Fakat Hanne Kuzu, ona aldırmadan bağırmaya devam ediyordu. Durmadan göğsüne hava depoluyor ve sesi yettiğince bağırıyordu. Eşek arıları bayılacak duruma gelmişlerdi. Hatta bir kısmı kendini kaybedip aşağıya düşmüşlerdi bile.
Hanne Kuzu tekrar nefesini toplayıp bağıracaktı ki sesi kesili verdi birden. Bağırmaya çalışıyor fakat kuru bir fısıldamadan başka bir ses çıkmıyordu. Sahip olduğu tüm sesini tüketmişti Hanne Kuzu. Ses kesilince arılar tekrar kendilerine geldiler.

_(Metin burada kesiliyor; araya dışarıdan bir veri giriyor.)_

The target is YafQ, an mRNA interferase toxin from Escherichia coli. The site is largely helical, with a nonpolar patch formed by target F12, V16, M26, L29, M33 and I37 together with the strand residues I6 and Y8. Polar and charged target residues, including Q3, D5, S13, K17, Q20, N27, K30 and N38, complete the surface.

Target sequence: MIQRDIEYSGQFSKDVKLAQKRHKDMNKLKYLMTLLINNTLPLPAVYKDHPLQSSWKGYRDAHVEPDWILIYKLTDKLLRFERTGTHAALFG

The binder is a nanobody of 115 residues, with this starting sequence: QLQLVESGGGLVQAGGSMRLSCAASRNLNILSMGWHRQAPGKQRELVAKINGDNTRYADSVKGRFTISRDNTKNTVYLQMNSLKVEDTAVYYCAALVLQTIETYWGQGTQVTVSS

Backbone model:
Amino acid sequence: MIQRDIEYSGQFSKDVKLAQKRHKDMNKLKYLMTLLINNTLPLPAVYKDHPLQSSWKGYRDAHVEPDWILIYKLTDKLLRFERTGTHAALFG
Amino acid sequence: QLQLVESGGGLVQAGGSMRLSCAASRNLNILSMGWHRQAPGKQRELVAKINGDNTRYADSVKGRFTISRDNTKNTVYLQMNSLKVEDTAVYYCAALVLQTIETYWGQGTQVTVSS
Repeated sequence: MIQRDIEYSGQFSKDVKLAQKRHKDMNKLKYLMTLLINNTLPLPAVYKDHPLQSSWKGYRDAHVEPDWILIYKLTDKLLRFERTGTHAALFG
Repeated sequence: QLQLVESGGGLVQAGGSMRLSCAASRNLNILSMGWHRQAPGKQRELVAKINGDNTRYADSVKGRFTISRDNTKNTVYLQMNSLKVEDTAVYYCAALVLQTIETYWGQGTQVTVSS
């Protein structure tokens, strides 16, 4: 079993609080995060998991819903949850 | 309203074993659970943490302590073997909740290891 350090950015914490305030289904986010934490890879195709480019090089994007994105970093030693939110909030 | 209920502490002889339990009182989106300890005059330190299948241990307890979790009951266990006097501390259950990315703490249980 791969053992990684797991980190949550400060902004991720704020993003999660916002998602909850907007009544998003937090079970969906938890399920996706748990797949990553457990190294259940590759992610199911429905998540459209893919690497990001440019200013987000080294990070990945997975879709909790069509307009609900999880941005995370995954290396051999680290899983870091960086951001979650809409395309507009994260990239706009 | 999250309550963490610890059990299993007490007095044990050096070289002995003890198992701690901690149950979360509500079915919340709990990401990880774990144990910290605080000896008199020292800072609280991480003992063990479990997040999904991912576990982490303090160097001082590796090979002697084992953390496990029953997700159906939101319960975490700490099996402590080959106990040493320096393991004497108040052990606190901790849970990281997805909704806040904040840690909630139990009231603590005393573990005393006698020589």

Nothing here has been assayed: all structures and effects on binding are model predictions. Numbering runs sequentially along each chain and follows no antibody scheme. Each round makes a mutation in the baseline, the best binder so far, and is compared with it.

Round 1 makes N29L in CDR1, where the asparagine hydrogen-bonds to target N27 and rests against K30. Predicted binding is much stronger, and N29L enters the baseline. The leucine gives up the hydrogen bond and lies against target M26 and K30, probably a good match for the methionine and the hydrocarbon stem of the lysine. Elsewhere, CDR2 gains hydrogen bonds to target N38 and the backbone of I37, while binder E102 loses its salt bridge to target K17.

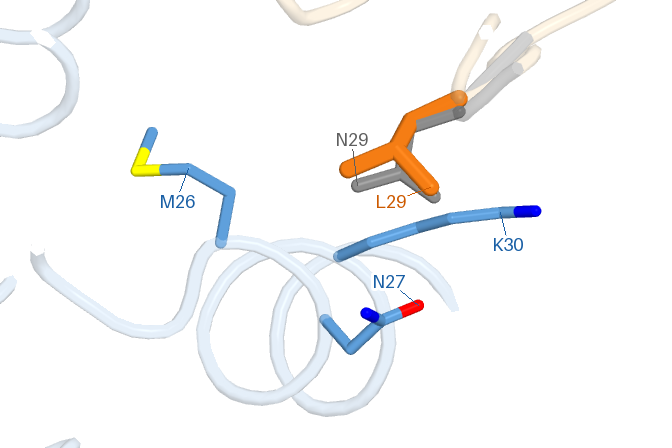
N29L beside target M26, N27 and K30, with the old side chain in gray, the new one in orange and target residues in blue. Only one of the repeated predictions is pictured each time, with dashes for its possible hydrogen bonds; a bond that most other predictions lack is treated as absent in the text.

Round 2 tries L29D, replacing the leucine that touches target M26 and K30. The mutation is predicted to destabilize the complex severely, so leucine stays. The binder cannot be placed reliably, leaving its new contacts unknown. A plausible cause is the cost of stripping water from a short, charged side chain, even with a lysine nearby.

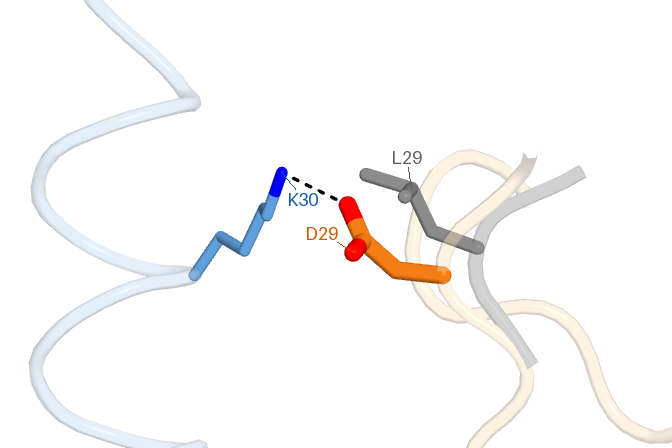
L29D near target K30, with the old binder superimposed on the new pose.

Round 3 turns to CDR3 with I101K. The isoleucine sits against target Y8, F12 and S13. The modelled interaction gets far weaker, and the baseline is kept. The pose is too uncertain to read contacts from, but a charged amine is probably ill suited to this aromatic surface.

– Ne oldu Hanne Kuzu inssan. Sssesin mi kıssıldı. Oo çok yazzııık. Sssaldırın arkadaşlar. Diyerek Kara Boru, arkadaşlarına taarruz emrini verdi.

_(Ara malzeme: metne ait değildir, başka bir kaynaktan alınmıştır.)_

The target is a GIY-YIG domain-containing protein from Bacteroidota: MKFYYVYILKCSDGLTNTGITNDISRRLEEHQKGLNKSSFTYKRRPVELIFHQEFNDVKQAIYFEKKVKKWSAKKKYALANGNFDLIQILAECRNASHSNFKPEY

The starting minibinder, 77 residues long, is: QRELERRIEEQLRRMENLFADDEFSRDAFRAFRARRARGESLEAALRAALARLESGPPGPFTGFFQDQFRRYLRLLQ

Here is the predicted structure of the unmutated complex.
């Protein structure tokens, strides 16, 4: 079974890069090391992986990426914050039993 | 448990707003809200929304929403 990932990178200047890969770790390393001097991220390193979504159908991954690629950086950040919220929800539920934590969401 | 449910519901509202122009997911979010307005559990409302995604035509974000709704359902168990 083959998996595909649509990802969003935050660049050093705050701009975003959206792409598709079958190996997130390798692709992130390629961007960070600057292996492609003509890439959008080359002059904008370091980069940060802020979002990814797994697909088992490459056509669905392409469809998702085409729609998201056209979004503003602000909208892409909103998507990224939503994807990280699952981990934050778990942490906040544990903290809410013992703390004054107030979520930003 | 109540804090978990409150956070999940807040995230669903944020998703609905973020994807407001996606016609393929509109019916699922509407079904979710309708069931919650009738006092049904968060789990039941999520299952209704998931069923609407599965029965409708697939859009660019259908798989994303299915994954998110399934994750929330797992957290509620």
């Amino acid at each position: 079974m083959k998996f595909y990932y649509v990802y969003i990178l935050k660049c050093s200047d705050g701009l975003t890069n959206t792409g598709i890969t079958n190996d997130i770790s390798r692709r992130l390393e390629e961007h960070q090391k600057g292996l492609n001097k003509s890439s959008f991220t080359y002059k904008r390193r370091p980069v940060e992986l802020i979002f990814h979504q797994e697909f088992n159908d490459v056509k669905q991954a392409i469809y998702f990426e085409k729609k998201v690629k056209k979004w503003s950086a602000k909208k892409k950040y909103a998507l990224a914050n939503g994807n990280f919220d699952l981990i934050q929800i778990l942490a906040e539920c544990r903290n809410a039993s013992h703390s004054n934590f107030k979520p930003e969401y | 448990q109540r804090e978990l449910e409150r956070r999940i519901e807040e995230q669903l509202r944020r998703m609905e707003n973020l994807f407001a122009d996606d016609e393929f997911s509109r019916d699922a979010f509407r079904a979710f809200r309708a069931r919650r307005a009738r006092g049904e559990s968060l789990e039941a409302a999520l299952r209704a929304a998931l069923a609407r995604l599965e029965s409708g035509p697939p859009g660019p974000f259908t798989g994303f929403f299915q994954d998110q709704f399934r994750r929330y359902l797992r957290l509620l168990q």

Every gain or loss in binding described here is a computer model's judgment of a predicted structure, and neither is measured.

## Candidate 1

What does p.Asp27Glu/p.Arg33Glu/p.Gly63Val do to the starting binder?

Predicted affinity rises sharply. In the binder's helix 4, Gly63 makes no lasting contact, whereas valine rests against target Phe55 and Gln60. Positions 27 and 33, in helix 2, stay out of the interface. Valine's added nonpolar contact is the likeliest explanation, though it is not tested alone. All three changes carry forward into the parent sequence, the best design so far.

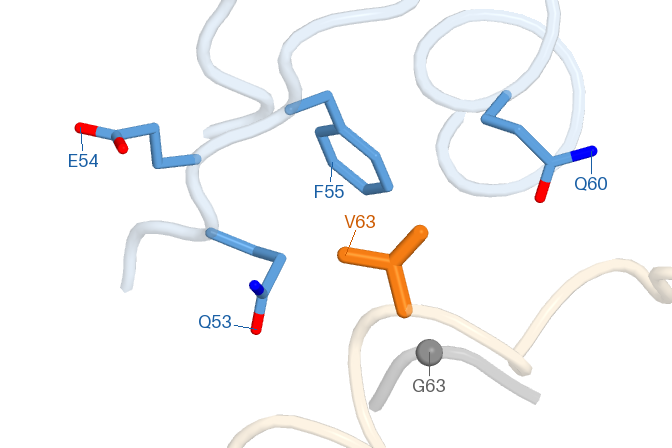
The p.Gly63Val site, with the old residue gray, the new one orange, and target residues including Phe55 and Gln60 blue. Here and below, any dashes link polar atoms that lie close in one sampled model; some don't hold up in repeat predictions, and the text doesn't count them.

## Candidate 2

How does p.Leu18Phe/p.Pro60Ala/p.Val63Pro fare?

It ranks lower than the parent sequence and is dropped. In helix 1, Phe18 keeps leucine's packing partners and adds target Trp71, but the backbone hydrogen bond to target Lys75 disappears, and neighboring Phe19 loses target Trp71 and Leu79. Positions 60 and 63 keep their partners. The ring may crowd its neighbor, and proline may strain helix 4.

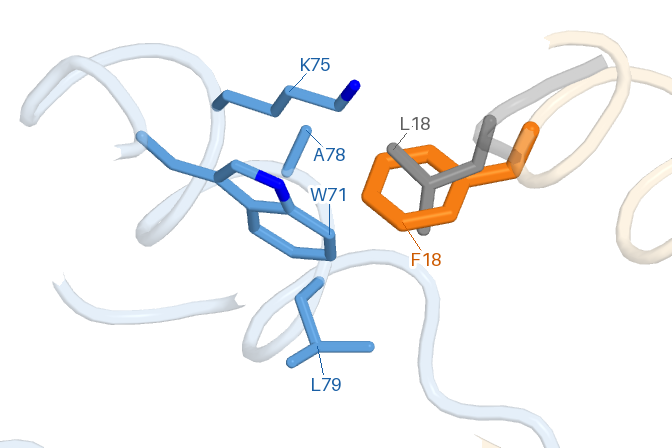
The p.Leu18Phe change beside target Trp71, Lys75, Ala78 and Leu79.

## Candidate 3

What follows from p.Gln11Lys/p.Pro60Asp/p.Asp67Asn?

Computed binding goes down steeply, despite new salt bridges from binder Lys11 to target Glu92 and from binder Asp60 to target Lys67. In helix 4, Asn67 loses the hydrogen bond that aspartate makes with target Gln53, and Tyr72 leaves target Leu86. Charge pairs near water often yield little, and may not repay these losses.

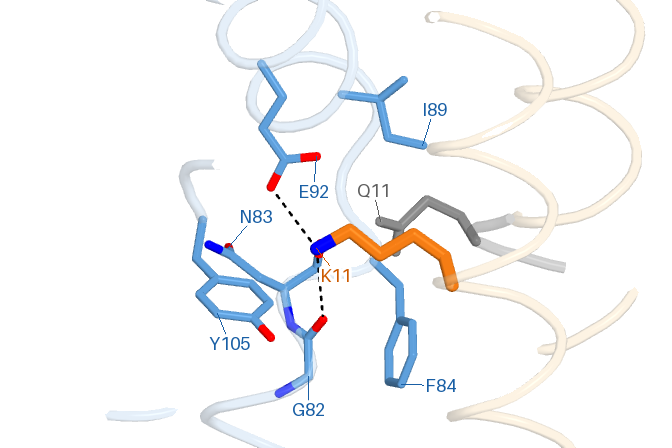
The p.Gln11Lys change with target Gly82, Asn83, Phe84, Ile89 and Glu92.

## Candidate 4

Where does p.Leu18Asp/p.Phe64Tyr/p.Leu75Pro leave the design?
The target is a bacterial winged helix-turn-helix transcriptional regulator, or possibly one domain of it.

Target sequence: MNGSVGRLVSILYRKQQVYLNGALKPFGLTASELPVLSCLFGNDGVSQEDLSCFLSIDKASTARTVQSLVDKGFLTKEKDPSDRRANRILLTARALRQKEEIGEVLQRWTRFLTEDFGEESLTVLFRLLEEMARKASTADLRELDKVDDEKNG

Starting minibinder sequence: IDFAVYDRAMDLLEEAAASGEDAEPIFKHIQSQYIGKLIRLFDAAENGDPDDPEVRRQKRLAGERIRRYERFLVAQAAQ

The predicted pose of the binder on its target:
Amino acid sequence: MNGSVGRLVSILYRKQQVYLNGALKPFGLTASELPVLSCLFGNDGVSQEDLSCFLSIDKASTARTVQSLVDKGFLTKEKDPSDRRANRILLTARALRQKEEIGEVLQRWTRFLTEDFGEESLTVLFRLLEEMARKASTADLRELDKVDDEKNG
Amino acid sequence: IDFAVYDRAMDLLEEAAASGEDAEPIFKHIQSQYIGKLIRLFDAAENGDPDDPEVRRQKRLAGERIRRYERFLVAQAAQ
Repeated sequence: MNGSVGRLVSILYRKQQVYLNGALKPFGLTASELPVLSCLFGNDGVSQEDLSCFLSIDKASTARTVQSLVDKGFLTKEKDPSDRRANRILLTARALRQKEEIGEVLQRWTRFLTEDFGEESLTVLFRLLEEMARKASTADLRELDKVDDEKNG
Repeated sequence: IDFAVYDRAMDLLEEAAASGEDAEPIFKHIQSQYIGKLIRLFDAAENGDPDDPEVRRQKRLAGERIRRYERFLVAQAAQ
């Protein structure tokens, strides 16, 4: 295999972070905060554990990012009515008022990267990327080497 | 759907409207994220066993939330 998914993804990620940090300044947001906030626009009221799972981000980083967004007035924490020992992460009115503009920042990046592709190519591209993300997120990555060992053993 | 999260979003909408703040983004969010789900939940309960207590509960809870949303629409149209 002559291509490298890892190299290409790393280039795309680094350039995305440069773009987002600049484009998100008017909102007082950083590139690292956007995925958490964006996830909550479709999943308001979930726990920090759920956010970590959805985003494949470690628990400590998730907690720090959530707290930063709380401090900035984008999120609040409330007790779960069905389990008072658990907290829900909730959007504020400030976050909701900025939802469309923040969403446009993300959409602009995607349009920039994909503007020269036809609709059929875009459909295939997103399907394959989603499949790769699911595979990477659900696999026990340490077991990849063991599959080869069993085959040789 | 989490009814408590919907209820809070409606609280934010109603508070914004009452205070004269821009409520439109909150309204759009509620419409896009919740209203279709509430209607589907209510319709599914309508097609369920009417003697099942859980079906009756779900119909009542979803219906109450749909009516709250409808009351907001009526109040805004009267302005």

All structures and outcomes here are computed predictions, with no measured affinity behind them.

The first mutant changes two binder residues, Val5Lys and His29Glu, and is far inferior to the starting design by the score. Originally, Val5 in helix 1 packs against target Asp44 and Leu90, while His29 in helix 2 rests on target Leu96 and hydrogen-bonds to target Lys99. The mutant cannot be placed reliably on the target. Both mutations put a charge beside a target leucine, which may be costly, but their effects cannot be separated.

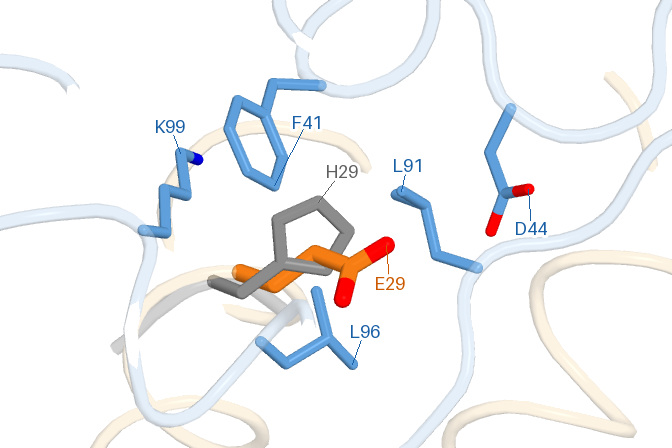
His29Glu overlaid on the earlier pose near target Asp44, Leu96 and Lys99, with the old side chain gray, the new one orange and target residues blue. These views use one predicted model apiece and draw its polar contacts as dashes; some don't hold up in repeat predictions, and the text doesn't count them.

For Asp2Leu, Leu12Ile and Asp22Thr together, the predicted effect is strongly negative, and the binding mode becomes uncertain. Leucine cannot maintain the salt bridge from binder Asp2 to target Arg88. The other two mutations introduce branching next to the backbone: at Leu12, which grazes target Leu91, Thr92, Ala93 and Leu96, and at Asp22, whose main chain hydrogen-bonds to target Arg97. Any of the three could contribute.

Hanne Kuzunun çığlığı kesilmeseydi işe yarayacaktı. Ama beklenmedik ses kısılması onları yarı yolda bırakmıştı. Hep öyle olmuyor mu zaten. Tam herşey yoluna girecek derken, beklenmedik bir aksilik çıkıyor ve bize engel oluyordu. Hanne Kuzu elinden geleni yapmıştı. Hatta elinden gelenin fazlasını yapmıştı. Fakat bu sefer içinde zerre umutsuzluk yoktu. Sesi kısılmış olmasına rağmen kendine olan inancı tamdı. O gördüğü resim ve işittiği ses ona daha önce sahip olmadığı cesareti ve inancı kazandırmıştı.
Resimde gördüğü şey kendisiydi aslında.
Sanki birileri Hanne Kuzu’yu an be an takip ediyor ve resmediyordu.